Genetic Polymorphism

  • Definition: The presence of multiple variant forms of a specific DNA sequence or gene within a genome.
  • Occurrence:
    • Among different individuals
    • Within a population
    • Among different populations
  • Causes:
    • Changes in DNA content (point mutations)
    • Variations in the size/length of DNA fragments
    • Variations in the number of gene copies (loci)
Types of Genetic Polymorphism
  1. Single-Nucleotide Polymorphisms (SNPs)
    • Variability at a single nucleotide position in the nuclear genome.
    • Caused by DNA substitutions or mutations.
  2. Insertion/Deletion (Indel)
    • Specific nucleotide sequences that can either be inserted or deleted from an individual's genome.
  3. Variable Number of Tandem Repeats (VNTRs)
    • Repeats of DNA sequences (≥2 bp) that can range from a few to thousands of copies, organized in a head-to-tail orientation.
    • Includes microsatellites (1-6 bases) and minisatellites (8-100 bases).
  4. Variability in Gene/Loci Copies
    • Presence of more than one copy of genes or loci, e.g., immune system genes like those from the major histocompatibility complex (MHC).

Importance of Genetic Markers

  • Applications:
    • Identification of individuals/species.
    • Resolution of taxonomic uncertainties.
    • Assessment of genetic diversity within populations.
  • Informing Conservation:
    • Identification of conservation units (ESUs, MUs).
    • Understanding effects of genetic diversity loss and inbreeding.
    • Guiding breeding and reintroduction programs.

Classifications of Genetic Markers

  1. Based on Parental Source:

    • Uniparental:
      • Mitochondrial DNA (mtDNA) - maternally inherited.
      • Chloroplast DNA (cpDNA) - maternally inherited (not in all plants).
      • Y-chromosome (partially paternal, nuclear).
    • Biparental:
      • Nuclear DNA, inherited from both parents.
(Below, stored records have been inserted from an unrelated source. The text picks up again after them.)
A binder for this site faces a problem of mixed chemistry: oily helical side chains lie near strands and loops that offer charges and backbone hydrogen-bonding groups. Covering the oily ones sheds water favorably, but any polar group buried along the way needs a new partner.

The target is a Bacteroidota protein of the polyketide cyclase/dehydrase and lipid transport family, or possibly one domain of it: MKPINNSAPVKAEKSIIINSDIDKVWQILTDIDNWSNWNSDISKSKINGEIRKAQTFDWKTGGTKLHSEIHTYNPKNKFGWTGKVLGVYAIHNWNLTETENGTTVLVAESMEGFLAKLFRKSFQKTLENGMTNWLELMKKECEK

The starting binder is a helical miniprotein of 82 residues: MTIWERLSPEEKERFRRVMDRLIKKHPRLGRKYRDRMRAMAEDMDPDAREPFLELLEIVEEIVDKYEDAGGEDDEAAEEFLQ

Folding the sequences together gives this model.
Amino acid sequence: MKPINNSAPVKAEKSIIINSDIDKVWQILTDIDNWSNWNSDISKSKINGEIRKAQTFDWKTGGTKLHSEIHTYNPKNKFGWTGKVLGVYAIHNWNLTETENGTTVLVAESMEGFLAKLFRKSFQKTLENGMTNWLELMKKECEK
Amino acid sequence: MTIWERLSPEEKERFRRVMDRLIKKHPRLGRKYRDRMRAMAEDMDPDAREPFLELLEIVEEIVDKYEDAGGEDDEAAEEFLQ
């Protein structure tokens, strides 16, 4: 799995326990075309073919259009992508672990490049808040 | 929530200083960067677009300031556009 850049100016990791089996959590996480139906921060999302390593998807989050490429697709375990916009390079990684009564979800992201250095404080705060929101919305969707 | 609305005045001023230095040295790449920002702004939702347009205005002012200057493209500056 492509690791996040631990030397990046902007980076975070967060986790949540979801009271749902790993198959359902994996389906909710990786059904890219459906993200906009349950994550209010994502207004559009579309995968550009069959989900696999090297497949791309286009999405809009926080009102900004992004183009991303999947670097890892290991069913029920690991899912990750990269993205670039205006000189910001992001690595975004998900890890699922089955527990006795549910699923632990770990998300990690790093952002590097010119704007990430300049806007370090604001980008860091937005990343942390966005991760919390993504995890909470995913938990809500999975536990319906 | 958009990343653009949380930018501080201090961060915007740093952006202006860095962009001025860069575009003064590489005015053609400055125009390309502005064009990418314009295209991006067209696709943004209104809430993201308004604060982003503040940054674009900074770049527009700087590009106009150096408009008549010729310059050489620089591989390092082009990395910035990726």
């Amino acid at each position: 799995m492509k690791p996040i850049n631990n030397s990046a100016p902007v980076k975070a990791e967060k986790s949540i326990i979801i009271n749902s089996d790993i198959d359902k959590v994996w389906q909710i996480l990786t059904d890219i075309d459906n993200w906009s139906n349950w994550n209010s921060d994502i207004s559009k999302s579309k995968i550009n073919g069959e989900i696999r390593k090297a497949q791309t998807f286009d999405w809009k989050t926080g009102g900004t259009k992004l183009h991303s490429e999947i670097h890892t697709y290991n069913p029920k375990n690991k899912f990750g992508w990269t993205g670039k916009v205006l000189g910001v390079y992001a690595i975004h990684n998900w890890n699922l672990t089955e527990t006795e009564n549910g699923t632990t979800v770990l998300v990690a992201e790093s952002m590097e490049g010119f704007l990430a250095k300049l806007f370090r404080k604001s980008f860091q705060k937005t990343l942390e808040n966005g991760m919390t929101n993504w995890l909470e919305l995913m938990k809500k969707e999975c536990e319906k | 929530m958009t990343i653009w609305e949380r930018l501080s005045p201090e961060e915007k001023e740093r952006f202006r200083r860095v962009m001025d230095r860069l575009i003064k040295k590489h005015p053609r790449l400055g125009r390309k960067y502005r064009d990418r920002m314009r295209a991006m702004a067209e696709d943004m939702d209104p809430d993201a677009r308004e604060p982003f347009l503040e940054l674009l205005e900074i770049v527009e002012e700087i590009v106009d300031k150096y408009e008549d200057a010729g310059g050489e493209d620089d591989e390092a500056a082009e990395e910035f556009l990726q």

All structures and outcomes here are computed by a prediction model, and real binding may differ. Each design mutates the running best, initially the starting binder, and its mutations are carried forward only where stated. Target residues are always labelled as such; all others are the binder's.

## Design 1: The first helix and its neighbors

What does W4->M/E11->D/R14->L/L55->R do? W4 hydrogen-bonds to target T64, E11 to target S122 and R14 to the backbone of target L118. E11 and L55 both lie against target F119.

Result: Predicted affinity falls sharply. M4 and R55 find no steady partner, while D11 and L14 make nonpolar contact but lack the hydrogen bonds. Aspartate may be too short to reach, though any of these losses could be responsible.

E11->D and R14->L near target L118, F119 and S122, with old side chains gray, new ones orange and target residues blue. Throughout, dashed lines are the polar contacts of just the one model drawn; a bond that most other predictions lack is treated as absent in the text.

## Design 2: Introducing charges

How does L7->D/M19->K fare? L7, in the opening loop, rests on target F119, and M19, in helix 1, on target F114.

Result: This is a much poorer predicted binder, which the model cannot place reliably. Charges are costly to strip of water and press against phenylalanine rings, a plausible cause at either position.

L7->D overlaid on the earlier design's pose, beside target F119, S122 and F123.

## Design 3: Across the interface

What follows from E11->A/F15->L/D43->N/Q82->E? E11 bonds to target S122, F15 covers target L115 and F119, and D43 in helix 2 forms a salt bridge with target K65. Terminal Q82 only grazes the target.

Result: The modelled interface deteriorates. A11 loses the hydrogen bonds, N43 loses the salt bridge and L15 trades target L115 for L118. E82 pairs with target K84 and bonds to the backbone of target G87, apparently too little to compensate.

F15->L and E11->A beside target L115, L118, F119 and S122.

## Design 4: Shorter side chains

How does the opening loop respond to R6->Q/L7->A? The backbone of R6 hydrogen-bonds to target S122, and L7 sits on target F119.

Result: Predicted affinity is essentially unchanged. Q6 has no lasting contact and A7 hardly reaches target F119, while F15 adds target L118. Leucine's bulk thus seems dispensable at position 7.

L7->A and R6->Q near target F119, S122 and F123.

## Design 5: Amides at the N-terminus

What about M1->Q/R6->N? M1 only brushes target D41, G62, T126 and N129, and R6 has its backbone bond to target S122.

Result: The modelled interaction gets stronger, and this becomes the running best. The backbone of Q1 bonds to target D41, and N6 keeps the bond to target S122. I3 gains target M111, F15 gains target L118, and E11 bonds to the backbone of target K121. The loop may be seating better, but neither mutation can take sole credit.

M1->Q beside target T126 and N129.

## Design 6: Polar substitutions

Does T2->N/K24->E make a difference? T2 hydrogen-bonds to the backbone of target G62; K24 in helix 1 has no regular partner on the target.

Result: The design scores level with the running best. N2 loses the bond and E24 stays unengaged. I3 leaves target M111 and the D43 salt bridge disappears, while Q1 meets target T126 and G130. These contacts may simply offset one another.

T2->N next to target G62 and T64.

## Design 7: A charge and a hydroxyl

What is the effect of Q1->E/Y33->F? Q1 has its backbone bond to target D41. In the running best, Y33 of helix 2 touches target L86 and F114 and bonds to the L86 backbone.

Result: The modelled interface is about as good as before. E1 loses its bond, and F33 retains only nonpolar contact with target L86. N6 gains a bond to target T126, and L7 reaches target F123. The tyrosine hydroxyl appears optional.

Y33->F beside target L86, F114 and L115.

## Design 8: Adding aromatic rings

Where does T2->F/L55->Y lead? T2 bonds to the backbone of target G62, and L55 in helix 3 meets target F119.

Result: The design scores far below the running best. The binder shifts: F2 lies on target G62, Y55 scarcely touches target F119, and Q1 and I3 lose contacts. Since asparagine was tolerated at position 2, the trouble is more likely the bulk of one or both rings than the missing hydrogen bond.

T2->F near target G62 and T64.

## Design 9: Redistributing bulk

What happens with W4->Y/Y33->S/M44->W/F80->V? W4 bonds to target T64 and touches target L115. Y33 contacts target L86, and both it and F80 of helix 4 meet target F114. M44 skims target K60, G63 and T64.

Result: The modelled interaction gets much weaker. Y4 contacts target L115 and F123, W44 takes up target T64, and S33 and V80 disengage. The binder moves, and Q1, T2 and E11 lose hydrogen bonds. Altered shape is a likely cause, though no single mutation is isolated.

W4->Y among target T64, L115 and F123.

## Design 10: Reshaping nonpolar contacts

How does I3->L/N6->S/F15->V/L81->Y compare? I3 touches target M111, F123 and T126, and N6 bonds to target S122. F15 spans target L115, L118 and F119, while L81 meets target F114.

  2. According to Evolutionary Constraints:

    • Neutral Genetic Markers:
      • Provide insights into population demographics (e.g., gene flow).
      • Not influenced by selection.
    • Adaptive Genetic Markers:
      • Reveal adaptive evolutionary history and potential.
      • Influenced by environmental pressures and selection.

Nuclear DNA Markers (Biparental)

  • **Variable Number of Tandem Repeats (VNTR):
    • High degree of length polymorphism.
    • Helps understand genetic diversity, population dynamics, and inbreeding.
  • **Microsatellites:
    • Motifs of 1–6 bases that repeat 5-100 times.
    • Help assess genetic diversity.
    • Co-dominant markers, specific to species with positions in genomes.
Usage of Microsatellite Markers
  • Highly polymorphic and easily amplified via PCR.
  • Unique identification of species and loci based on allele length.
  • Example: TGAACGAACACACACACACACACACACACACACGCCGT (specific allele length and repeats).
Genotype Frequencies in Populations
  • Example Calculation:
    • N = 103 (total individuals)
    • Genotype Frequencies:
    • 38/28 = 68/103 = 0.66
    • 28/28 = 31/103 = 0.30
    • 38/38 = 4/103 = 0.04
    • Total Allele Calculation:
    • Total copies of 28 = 167
    • Total copies of 38 = 39

Single Nucleotide Polymorphisms (SNPs)

  • Characterized by single substitutions at specific sites.
  • Frequencies of SNPs occur every 300-1000 bp.
  • Identification through genome sequencing.
Genotyping SNPs
  • Approaches include:
    • Whole genome sequencing.
    • Targeted methods (PCR, SNP chips).
  • Reduced-Representation Sequencing (RRS):
    • Involves restriction digestion, size selection, and sequencing of fragments.